═════ Working data ═════

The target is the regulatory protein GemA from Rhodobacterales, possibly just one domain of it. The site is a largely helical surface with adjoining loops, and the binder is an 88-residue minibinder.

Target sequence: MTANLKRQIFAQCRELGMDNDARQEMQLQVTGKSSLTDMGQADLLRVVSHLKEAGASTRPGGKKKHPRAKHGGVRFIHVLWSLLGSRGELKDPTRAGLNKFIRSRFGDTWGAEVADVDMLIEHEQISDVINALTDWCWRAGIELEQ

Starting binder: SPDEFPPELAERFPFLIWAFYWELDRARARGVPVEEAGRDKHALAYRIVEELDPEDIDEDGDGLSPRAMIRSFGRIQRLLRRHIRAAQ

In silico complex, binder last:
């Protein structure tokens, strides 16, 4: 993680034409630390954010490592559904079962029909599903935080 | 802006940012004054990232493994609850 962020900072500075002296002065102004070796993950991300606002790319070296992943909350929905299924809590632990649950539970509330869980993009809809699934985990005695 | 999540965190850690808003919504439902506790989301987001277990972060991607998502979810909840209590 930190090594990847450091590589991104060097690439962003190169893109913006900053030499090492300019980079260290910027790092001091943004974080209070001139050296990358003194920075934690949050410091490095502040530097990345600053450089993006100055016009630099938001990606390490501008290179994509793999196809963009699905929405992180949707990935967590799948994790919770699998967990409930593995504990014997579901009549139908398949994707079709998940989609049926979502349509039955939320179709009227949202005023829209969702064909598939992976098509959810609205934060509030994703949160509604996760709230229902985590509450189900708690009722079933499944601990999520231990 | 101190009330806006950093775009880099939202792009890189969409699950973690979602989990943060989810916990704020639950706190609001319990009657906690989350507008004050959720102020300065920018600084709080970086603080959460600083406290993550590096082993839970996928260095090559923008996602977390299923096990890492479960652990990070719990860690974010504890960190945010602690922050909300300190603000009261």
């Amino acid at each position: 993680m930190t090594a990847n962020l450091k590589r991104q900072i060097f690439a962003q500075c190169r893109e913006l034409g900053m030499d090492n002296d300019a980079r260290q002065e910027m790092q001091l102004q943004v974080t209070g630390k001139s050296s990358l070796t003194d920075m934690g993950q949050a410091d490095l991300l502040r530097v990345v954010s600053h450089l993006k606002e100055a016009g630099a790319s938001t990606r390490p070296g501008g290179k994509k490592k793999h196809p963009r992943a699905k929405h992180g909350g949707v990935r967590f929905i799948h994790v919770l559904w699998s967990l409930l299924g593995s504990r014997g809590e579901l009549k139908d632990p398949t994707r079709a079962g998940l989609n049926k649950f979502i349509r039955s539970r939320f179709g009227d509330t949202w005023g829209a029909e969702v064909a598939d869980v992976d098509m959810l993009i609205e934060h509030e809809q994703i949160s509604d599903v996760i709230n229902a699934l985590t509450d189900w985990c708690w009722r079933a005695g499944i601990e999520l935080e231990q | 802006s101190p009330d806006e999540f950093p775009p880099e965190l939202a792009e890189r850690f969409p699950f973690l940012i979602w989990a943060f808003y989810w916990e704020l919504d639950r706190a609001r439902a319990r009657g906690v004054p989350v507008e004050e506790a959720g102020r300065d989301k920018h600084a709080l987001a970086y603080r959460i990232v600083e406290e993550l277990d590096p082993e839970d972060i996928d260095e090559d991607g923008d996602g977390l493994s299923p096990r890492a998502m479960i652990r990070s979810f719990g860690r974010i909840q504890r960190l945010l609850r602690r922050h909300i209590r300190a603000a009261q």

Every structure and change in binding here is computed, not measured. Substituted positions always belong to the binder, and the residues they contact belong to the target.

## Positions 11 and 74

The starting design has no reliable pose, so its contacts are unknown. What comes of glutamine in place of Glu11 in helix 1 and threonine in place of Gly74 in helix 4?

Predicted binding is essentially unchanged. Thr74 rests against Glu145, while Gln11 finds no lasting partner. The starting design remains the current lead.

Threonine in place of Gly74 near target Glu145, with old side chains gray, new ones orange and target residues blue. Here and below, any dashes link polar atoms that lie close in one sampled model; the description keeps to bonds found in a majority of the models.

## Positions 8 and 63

═════

-- Exercise objective --
Restate the records exactly. Leave nothing out.

-- Answer to the problem --
The target is the regulatory protein GemA from Rhodobacterales, possibly just one domain of it. The site is a largely helical surface with adjoining loops, and the binder is an 88-residue minibinder.

Target sequence: MTANLKRQIFAQCRELGMDNDARQEMQLQVTGKSSLTDMGQADLLRVVSHLKEAGASTRPGGKKKHPRAKHGGVRFIHVLWSLLGSRGELKDPTRAGLNKFIRSRFGDTWGAEVADVDMLIEHEQISDVINALTDWCWRAGIELEQ

Starting binder: SPDEFPPELAERFPFLIWAFYWELDRARARGVPVEEAGRDKHALAYRIVEELDPEDIDEDGDGLSPRAMIRSFGRIQRLLRRHIRAAQ

In silico complex, binder last:
């Protein structure tokens, strides 16, 4: 993680034409630390954010490592559904079962029909599903935080 | 802006940012004054990232493994609850 962020900072500075002296002065102004070796993950991300606002790319070296992943909350929905299924809590632990649950539970509330869980993009809809699934985990005695 | 999540965190850690808003919504439902506790989301987001277990972060991607998502979810909840209590 930190090594990847450091590589991104060097690439962003190169893109913006900053030499090492300019980079260290910027790092001091943004974080209070001139050296990358003194920075934690949050410091490095502040530097990345600053450089993006100055016009630099938001990606390490501008290179994509793999196809963009699905929405992180949707990935967590799948994790919770699998967990409930593995504990014997579901009549139908398949994707079709998940989609049926979502349509039955939320179709009227949202005023829209969702064909598939992976098509959810609205934060509030994703949160509604996760709230229902985590509450189900708690009722079933499944601990999520231990 | 101190009330806006950093775009880099939202792009890189969409699950973690979602989990943060989810916990704020639950706190609001319990009657906690989350507008004050959720102020300065920018600084709080970086603080959460600083406290993550590096082993839970996928260095090559923008996602977390299923096990890492479960652990990070719990860690974010504890960190945010602690922050909300300190603000009261």
């Amino acid at each position: 993680m930190t090594a990847n962020l450091k590589r991104q900072i060097f690439a962003q500075c190169r893109e913006l034409g900053m030499d090492n002296d300019a980079r260290q002065e910027m790092q001091l102004q943004v974080t209070g630390k001139s050296s990358l070796t003194d920075m934690g993950q949050a410091d490095l991300l502040r530097v990345v954010s600053h450089l993006k606002e100055a016009g630099a790319s938001t990606r390490p070296g501008g290179k994509k490592k793999h196809p963009r992943a699905k929405h992180g909350g949707v990935r967590f929905i799948h994790v919770l559904w699998s967990l409930l299924g593995s504990r014997g809590e579901l009549k139908d632990p398949t994707r079709a079962g998940l989609n049926k649950f979502i349509r039955s539970r939320f179709g009227d509330t949202w005023g829209a029909e969702v064909a598939d869980v992976d098509m959810l993009i609205e934060h509030e809809q994703i949160s509604d599903v996760i709230n229902a699934l985590t509450d189900w985990c708690w009722r079933a005695g499944i601990e999520l935080e231990q | 802006s101190p009330d806006e999540f950093p775009p880099e965190l939202a792009e890189r850690f969409p699950f973690l940012i979602w989990a943060f808003y989810w916990e704020l919504d639950r706190a609001r439902a319990r009657g906690v004054p989350v507008e004050e506790a959720g102020r300065d989301k920018h600084a709080l987001a970086y603080r959460i990232v600083e406290e993550l277990d590096p082993e839970d972060i996928d260095e090559d991607g923008d996602g977390l493994s299923p096990r890492a998502m479960i652990r990070s979810f719990g860690r974010i909840q504890r960190l945010l609850r602690r922050h909300i209590r300190a603000a009261q």

Every structure and change in binding here is computed, not measured. Substituted positions always belong to the binder, and the residues they contact belong to the target.

## Positions 11 and 74

The starting design has no reliable pose, so its contacts are unknown. What comes of glutamine in place of Glu11 in helix 1 and threonine in place of Gly74 in helix 4?

Predicted binding is essentially unchanged. Thr74 rests against Glu145, while Gln11 finds no lasting partner. The starting design remains the current lead.

Threonine in place of Gly74 near target Glu145, with old side chains gray, new ones orange and target residues blue. Here and below, any dashes link polar atoms that lie close in one sampled model; the description keeps to bonds found in a majority of the models.

## Positions 8 and 63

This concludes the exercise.